**What is being asked**: Filter out every line below that lacks "modelled", and copy the rest.

**Records**:
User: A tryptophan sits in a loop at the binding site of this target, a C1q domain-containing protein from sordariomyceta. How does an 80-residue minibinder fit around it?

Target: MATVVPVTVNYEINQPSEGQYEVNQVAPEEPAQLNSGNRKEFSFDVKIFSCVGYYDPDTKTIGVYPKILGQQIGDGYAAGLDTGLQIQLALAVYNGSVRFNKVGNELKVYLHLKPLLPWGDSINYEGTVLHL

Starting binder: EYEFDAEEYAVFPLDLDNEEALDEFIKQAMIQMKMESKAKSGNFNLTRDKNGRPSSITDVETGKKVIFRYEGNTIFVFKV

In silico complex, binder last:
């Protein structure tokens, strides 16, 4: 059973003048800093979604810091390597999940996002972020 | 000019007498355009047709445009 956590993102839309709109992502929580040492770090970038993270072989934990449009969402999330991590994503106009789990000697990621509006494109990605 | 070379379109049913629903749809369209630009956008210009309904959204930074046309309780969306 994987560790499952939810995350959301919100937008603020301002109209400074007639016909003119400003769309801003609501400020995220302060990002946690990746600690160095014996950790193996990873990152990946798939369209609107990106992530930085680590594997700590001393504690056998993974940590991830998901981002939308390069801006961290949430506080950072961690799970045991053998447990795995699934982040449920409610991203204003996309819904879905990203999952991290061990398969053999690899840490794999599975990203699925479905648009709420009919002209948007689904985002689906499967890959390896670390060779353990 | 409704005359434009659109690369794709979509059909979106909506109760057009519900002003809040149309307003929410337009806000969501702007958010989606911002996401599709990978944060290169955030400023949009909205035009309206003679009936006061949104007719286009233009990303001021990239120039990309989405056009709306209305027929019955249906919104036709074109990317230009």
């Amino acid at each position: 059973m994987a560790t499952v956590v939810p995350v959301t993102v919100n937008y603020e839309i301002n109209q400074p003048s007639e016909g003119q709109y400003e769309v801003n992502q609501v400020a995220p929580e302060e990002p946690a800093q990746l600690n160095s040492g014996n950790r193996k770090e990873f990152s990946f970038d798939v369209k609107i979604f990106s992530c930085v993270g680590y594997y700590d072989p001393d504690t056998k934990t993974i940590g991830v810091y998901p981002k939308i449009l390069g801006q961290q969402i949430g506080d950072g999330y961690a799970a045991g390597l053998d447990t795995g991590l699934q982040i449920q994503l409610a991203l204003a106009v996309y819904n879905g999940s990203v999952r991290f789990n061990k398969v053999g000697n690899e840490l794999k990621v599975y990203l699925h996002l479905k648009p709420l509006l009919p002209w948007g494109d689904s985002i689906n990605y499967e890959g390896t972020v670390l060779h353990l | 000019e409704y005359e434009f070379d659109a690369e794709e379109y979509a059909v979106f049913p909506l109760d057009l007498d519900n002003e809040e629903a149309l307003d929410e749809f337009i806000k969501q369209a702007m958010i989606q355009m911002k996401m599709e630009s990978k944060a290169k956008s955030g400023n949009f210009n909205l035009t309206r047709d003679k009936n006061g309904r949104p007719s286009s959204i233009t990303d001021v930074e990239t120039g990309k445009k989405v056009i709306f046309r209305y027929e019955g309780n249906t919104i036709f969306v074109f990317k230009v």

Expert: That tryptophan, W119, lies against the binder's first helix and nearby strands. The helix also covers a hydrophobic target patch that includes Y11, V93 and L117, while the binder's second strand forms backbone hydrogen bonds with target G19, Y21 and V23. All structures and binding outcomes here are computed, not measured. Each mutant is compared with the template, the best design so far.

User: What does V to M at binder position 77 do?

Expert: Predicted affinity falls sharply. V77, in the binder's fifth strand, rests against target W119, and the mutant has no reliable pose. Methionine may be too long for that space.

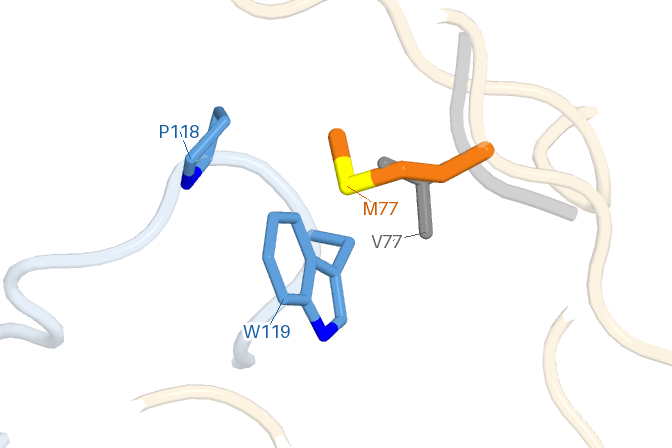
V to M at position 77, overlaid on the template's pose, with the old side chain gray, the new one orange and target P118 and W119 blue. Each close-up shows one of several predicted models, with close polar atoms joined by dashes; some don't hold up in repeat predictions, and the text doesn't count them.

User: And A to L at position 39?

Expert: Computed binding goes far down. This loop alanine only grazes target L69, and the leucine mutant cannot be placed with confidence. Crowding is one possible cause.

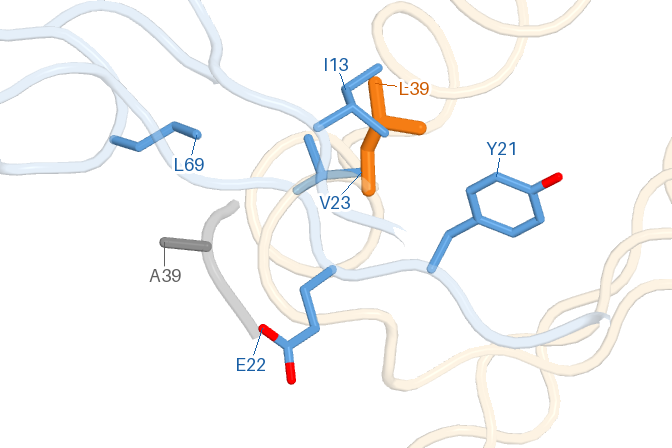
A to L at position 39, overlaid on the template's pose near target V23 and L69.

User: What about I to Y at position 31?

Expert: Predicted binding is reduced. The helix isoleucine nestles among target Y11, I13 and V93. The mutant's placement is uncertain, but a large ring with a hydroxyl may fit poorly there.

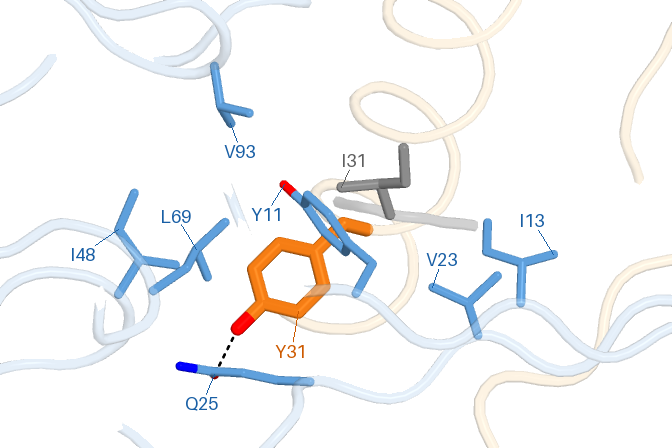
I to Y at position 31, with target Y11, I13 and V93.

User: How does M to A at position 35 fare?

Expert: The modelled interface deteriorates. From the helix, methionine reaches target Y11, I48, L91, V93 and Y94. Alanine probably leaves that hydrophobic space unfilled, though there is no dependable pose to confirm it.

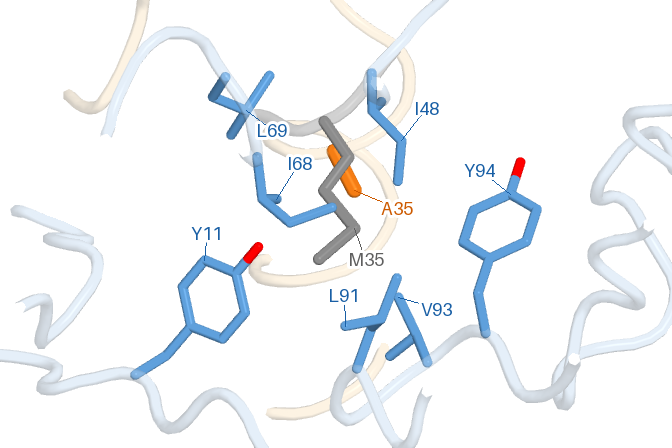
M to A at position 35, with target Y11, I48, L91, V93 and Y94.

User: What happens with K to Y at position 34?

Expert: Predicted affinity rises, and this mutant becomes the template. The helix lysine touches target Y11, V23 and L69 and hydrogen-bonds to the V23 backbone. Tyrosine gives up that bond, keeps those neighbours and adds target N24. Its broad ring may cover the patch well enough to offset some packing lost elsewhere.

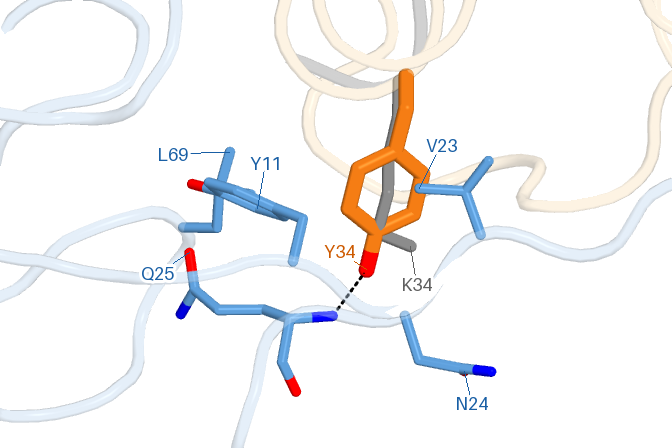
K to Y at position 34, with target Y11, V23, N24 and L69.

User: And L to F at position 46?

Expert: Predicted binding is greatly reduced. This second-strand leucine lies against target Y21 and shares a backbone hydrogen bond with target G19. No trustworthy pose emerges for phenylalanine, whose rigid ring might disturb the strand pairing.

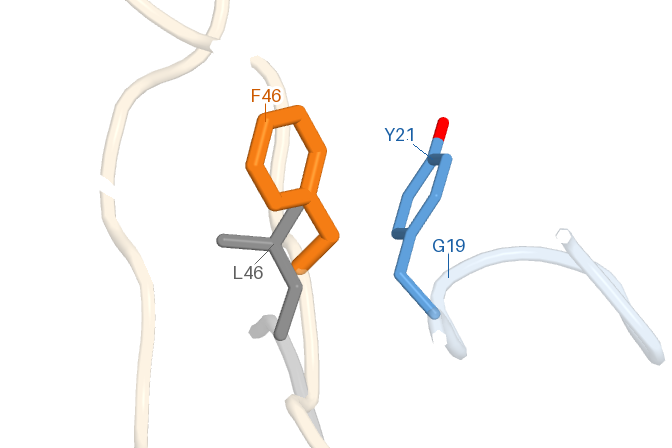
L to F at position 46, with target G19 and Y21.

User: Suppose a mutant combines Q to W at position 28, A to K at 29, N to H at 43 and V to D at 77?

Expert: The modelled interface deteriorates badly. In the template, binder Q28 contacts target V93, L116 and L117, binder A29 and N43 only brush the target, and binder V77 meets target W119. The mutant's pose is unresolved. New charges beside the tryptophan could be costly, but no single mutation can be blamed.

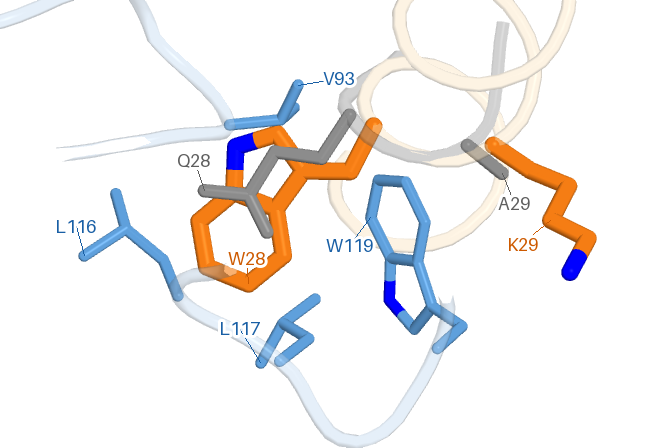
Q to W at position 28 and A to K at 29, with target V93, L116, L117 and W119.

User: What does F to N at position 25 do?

**Answer section**:
Expert: The modelled interface deteriorates. From the helix, methionine reaches target Y11, I48, L91, V93 and Y94. Alanine probably leaves that hydrophobic space unfilled, though there is no dependable pose to confirm it.
Expert: The modelled interface deteriorates badly. In the template, binder Q28 contacts target V93, L116 and L117, binder A29 and N43 only brush the target, and binder V77 meets target W119. The mutant's pose is unresolved. New charges beside the tryptophan could be costly, but no single mutation can be blamed.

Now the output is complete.